Though there was tussling toward the end of negotiations, employers successfully fought to ensure drug makers would be penalized if they hike prices in the commercial insurance market. . . . Employers had been concerned that if drug makers got less money from Medicare, they’d jack up their prices elsewhere.

Winner: Seniors with high drug costs

These policies may not make a measurable difference for every consumer who takes prescription drugs, but it seems that it would help seniors who have high bills at the pharmacy counter.

Consumer groups including AARP, Families USA, and Patients for Affordable Drugs applauded the high-level agreement, though they said they are awaiting full details.

Loser: Drug makers

The creation of an infrastructure for Medicare negotiation is a big loss here.
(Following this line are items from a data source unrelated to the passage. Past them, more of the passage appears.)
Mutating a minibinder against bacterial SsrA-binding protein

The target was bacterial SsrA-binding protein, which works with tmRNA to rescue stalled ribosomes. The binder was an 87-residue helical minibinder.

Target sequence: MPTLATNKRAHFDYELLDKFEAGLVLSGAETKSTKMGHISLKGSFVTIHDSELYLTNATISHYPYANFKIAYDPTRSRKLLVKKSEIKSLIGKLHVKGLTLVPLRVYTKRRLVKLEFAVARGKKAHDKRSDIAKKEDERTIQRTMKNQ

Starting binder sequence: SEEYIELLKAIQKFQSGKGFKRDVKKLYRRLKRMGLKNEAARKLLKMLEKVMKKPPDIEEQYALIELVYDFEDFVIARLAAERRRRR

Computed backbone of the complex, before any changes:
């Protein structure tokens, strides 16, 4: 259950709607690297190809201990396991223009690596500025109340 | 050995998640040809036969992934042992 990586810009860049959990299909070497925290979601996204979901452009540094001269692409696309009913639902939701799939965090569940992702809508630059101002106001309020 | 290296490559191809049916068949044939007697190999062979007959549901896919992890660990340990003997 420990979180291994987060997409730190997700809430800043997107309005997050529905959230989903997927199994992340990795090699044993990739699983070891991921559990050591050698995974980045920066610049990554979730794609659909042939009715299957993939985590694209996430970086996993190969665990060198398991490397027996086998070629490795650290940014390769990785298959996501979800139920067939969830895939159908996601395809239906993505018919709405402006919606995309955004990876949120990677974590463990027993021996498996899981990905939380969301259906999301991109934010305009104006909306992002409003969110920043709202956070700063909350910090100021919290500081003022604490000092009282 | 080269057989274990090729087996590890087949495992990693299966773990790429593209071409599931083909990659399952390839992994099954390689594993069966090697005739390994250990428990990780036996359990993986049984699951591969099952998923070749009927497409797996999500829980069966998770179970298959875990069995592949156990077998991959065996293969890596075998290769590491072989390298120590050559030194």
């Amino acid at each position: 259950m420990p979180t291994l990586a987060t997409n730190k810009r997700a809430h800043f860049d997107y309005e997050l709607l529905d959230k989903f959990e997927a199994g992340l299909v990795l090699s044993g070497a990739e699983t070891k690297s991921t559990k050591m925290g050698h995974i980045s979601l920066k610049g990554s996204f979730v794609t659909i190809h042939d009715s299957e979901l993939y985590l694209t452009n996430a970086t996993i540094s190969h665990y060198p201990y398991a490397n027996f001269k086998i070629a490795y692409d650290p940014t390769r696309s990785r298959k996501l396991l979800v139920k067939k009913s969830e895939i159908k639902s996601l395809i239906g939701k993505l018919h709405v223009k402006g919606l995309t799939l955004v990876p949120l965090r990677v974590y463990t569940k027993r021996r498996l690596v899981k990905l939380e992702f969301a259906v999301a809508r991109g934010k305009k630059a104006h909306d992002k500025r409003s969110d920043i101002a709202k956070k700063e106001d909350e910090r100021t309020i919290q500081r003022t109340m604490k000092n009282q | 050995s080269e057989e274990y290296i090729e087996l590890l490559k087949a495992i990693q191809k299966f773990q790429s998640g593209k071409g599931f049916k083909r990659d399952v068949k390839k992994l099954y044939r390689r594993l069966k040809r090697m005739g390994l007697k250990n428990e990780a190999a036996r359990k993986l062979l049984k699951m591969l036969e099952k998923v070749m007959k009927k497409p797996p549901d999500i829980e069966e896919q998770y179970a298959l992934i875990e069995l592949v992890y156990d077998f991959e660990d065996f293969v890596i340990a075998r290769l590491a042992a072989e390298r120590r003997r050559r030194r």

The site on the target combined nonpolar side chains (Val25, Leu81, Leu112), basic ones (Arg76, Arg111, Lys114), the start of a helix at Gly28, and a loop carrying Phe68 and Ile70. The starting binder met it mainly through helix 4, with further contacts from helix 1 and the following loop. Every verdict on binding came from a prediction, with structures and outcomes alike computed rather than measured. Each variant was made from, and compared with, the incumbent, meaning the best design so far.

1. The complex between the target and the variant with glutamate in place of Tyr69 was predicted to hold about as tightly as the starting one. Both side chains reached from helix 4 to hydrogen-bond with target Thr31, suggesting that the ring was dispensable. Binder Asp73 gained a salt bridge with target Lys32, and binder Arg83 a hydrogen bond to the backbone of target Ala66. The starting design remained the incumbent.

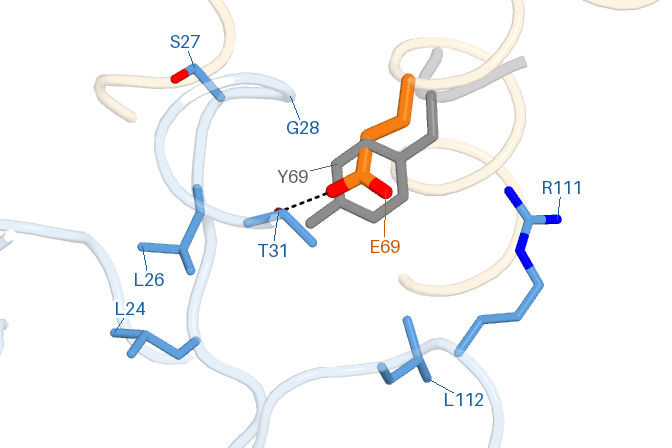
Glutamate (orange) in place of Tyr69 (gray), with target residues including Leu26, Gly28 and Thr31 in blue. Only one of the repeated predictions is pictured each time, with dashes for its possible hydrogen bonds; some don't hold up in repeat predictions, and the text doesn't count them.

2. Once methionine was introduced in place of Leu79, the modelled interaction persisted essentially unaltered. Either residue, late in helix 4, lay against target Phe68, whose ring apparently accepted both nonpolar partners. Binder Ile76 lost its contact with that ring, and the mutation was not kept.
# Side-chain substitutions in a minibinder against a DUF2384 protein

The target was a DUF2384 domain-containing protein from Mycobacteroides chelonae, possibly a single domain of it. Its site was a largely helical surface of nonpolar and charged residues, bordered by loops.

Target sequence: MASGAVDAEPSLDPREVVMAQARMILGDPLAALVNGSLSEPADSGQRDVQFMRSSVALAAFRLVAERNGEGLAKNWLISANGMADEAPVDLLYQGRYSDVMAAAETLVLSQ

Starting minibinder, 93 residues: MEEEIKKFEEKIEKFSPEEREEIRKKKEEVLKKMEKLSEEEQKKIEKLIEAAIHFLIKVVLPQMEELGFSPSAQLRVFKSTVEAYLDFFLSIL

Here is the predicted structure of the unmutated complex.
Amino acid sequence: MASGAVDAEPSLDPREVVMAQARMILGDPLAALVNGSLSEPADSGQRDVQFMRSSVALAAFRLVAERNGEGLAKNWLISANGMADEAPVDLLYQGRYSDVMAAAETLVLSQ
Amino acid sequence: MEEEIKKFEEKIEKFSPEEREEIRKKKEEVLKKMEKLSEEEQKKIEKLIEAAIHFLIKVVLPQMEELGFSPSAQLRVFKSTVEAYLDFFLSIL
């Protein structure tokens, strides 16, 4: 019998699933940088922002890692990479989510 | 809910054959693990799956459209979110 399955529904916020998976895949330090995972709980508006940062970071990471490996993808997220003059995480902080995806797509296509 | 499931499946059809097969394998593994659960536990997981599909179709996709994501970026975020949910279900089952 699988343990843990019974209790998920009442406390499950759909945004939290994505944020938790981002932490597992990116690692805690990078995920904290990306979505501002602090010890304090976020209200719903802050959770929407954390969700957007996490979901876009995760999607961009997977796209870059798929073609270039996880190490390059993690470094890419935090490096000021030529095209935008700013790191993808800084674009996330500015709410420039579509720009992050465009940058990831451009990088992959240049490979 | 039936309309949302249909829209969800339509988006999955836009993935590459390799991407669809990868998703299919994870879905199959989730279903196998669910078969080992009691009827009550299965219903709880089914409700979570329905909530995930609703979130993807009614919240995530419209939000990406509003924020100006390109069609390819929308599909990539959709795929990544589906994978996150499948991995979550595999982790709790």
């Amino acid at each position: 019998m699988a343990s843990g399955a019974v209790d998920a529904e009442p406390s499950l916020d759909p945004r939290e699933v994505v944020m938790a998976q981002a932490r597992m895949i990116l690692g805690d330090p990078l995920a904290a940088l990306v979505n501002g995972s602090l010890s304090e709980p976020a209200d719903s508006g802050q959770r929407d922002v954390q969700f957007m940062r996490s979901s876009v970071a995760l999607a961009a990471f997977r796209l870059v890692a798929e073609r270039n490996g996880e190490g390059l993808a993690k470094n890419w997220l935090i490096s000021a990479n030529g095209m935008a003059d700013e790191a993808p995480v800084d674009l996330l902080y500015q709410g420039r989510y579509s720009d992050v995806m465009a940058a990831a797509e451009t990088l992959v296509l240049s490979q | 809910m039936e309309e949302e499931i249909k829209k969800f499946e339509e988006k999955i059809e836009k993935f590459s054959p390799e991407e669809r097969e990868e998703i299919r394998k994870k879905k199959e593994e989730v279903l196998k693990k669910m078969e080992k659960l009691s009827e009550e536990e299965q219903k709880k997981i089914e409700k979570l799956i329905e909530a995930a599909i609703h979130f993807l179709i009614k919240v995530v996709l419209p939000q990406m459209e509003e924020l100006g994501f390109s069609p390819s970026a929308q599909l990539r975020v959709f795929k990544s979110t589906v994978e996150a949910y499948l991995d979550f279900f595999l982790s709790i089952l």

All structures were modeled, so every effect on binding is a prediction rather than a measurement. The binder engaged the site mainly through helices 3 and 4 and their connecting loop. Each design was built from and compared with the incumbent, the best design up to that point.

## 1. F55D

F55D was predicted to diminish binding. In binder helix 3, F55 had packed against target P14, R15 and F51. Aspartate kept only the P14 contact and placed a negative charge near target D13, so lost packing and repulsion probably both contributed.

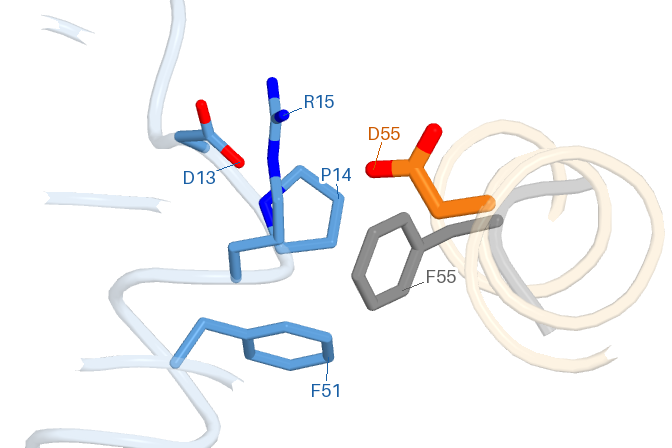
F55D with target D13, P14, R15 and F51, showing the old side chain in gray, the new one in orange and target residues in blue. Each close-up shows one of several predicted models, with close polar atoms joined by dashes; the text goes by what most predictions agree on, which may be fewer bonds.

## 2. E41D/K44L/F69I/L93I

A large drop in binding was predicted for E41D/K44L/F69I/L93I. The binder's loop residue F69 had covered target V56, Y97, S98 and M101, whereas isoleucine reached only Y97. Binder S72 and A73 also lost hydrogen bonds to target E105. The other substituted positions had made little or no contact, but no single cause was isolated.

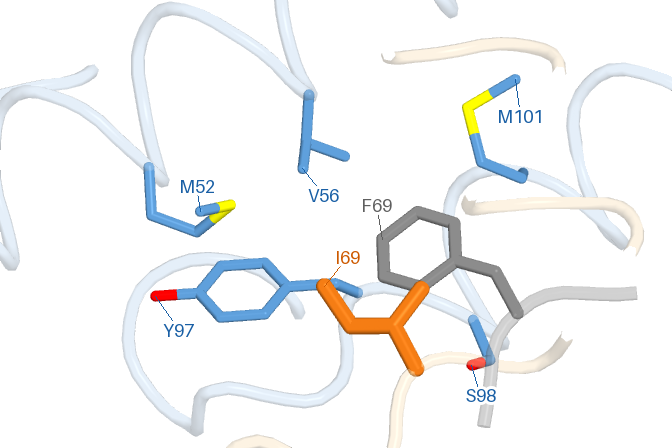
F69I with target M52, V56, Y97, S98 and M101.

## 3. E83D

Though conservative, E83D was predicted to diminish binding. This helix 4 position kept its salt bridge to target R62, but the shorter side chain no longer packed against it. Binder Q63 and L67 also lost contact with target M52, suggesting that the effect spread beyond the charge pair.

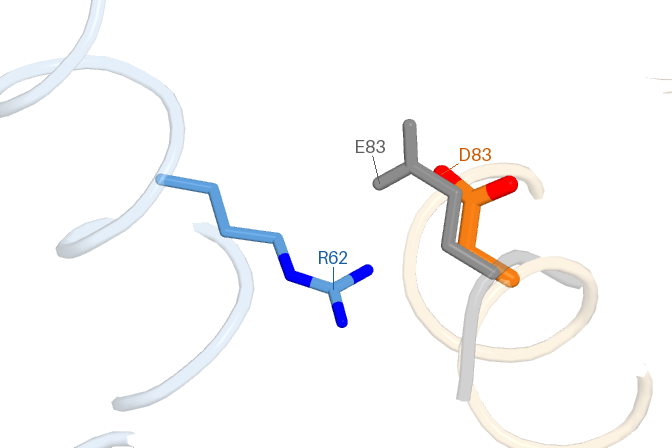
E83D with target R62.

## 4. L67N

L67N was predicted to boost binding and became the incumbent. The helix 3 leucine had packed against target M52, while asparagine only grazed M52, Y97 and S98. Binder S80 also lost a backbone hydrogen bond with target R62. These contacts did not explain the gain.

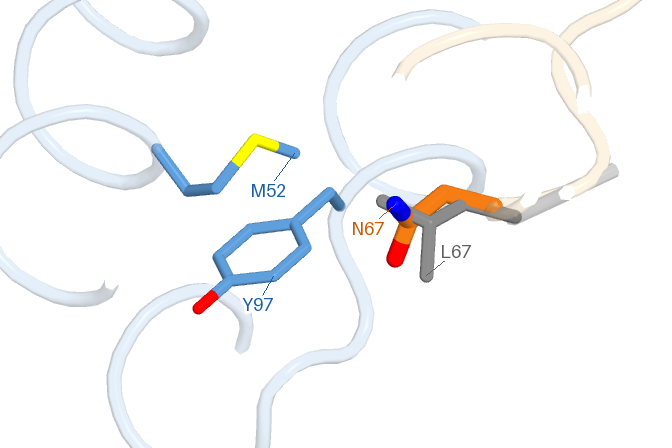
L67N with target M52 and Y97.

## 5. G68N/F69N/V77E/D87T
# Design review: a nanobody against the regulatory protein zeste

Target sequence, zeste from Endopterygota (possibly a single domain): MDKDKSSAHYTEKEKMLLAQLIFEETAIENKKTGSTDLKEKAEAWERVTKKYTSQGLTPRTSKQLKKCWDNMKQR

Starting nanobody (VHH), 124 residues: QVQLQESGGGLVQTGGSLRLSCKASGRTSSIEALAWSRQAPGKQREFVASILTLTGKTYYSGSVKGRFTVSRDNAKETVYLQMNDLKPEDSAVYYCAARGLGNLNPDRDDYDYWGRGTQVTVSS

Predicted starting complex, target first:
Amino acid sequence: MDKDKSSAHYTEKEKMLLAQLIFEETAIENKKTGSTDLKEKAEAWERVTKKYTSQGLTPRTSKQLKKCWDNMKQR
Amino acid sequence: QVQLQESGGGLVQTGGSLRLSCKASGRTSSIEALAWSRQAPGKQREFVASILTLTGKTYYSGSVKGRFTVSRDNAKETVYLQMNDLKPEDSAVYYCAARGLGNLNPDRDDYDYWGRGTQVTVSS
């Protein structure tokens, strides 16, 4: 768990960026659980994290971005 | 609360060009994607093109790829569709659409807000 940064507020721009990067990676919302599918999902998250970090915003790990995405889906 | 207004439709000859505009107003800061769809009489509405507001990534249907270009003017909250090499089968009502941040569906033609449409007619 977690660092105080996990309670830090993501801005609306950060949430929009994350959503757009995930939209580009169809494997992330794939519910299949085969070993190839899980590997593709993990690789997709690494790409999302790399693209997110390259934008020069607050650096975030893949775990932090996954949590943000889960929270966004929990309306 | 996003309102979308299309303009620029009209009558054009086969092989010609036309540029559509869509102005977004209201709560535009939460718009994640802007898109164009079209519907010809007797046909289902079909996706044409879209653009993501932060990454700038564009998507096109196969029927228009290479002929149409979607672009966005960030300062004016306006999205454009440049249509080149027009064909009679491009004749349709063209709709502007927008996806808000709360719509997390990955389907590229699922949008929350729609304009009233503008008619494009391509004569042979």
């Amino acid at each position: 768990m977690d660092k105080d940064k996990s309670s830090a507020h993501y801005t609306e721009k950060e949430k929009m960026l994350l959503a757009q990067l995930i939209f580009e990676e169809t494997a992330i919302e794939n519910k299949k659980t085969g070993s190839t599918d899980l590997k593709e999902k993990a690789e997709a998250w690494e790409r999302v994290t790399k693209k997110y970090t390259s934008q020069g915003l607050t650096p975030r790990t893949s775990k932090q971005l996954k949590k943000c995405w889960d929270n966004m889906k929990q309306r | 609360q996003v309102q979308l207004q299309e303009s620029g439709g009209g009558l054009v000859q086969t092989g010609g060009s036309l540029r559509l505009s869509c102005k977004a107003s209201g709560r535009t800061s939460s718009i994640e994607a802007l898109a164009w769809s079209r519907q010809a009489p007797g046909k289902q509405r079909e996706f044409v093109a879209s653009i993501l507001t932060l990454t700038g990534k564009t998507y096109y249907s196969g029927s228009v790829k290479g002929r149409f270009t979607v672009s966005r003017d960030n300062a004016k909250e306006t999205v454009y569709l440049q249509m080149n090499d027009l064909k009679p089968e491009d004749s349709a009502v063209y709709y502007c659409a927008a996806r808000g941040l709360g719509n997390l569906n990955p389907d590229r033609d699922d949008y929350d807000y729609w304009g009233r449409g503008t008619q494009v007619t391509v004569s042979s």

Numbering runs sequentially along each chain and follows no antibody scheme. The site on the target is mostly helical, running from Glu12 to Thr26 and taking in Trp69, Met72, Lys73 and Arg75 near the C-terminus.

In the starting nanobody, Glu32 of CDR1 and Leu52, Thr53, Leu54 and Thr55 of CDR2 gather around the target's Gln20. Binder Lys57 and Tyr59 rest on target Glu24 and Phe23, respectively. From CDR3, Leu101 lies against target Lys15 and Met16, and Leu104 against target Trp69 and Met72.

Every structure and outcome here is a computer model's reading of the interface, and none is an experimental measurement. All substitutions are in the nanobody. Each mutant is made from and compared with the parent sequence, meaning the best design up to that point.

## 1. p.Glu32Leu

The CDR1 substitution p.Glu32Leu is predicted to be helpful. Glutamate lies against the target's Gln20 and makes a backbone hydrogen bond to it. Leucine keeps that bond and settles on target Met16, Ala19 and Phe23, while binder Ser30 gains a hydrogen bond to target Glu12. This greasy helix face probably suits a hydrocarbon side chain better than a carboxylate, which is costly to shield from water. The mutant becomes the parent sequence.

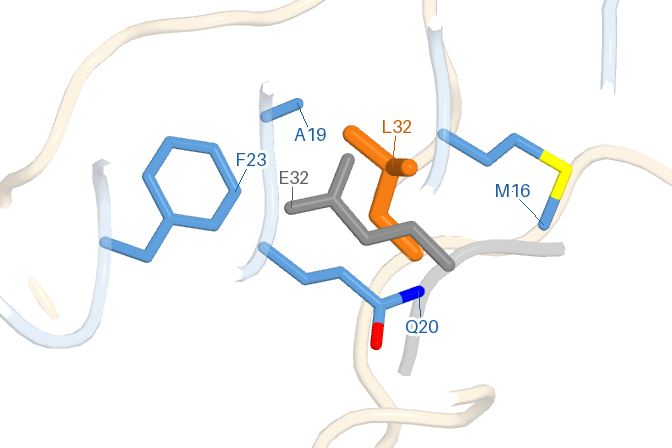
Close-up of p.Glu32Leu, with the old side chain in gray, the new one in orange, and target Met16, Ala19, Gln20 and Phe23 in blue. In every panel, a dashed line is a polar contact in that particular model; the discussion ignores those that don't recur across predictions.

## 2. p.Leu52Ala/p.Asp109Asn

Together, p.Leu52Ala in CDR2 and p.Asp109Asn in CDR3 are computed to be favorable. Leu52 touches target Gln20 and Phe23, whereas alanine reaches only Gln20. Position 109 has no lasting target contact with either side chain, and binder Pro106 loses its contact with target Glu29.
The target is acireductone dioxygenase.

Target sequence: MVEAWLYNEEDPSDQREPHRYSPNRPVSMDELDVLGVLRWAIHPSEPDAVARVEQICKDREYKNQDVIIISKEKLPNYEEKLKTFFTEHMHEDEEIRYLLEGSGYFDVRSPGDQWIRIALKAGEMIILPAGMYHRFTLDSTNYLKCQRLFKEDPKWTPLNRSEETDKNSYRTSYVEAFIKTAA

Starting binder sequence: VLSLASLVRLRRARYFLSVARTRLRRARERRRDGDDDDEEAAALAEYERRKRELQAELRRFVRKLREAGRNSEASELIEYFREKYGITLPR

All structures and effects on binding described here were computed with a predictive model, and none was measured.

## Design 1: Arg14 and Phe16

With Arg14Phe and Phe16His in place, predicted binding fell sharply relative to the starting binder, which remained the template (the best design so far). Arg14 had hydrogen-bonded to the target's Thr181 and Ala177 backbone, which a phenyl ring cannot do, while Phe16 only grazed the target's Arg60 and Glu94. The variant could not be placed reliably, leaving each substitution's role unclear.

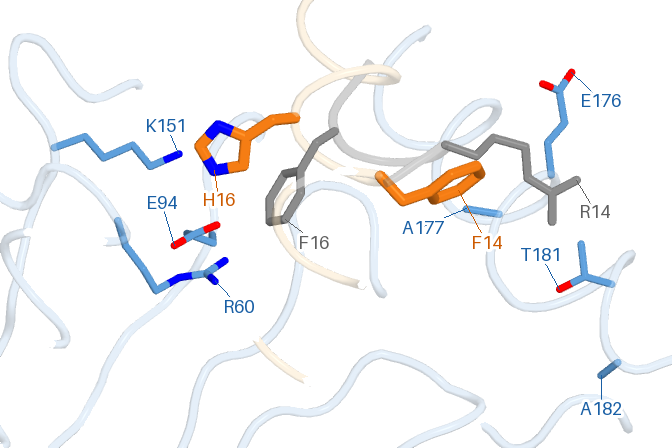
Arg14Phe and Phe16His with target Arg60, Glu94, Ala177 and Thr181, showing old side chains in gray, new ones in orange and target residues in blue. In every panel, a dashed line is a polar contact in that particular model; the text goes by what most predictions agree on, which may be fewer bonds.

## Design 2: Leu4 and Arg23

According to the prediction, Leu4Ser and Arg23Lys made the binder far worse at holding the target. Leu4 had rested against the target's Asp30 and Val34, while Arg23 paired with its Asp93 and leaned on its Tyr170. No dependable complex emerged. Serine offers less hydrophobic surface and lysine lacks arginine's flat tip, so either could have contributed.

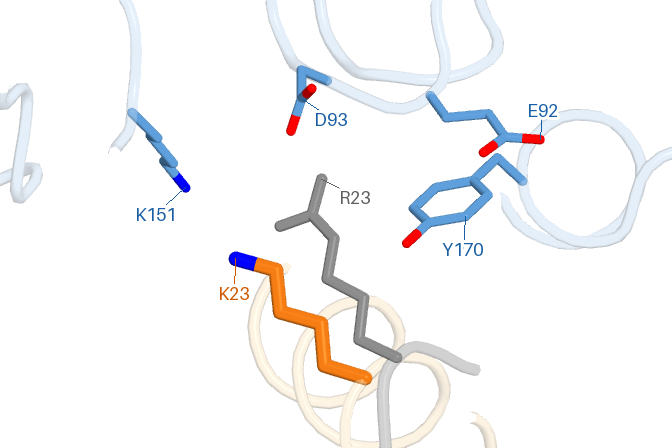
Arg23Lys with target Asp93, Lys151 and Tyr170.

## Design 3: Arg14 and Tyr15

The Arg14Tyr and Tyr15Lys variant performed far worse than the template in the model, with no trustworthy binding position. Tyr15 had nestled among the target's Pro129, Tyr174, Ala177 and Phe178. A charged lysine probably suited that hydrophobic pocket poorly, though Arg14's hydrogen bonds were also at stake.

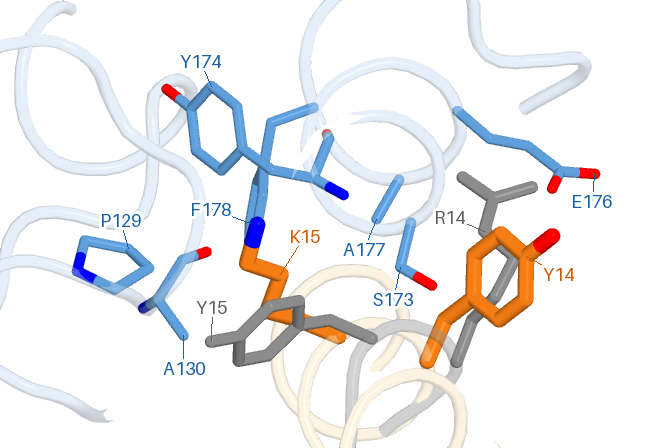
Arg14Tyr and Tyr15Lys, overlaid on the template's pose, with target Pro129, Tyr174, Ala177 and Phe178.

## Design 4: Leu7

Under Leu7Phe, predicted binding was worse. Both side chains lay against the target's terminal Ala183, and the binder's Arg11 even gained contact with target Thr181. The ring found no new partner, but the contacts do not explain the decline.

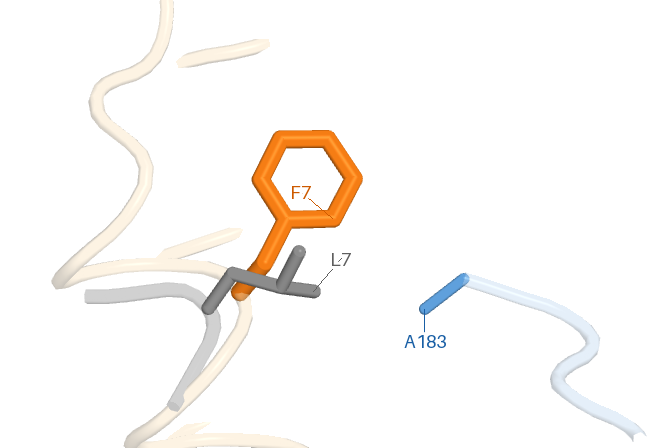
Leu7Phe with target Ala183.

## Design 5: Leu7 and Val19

Drug makers had the chance to accept more incremental, bipartisan reform last Congress, but they stonewalled it. If this new Democratic deal becomes law, that tactic may have cost them, in hindsight. They will no doubt put up a fight as the deal moves forward through the legislative process, and if the changes make it to the regulatory process.

Loser: Pharmacy benefit managers

After skating by scot-free as negotiations progressed, the middlemen between insurance companies and drug makers will face more transparency requirements, according to a summary of the deal circulated by Peters’ team [Reps. Scott Peters (D-Calif.)].

The Wall Street Journal

Sen. Ron Wyden (D., Ore.), chairman of the Senate Finance Committee, said government price negotiations would begin with 10 drugs in 2023. Negotiations would start with the most expensive drugs, including treatments for cancer and arthritis, as well as anticoagulants, Mr. Wyden said.

The Washington Post

Democrats also plan to impose special, new caps on how much seniors would have to pay for insulin, which would be set at $35, seeking to help diabetes patients beset by sky-high price increases in recent years. Additionally, seniors who participate in the Medicare drug benefits plan known as Part D would see their yearly, out-of-pocket drug spending capped at $2,000, according to Wyden and other Democrats.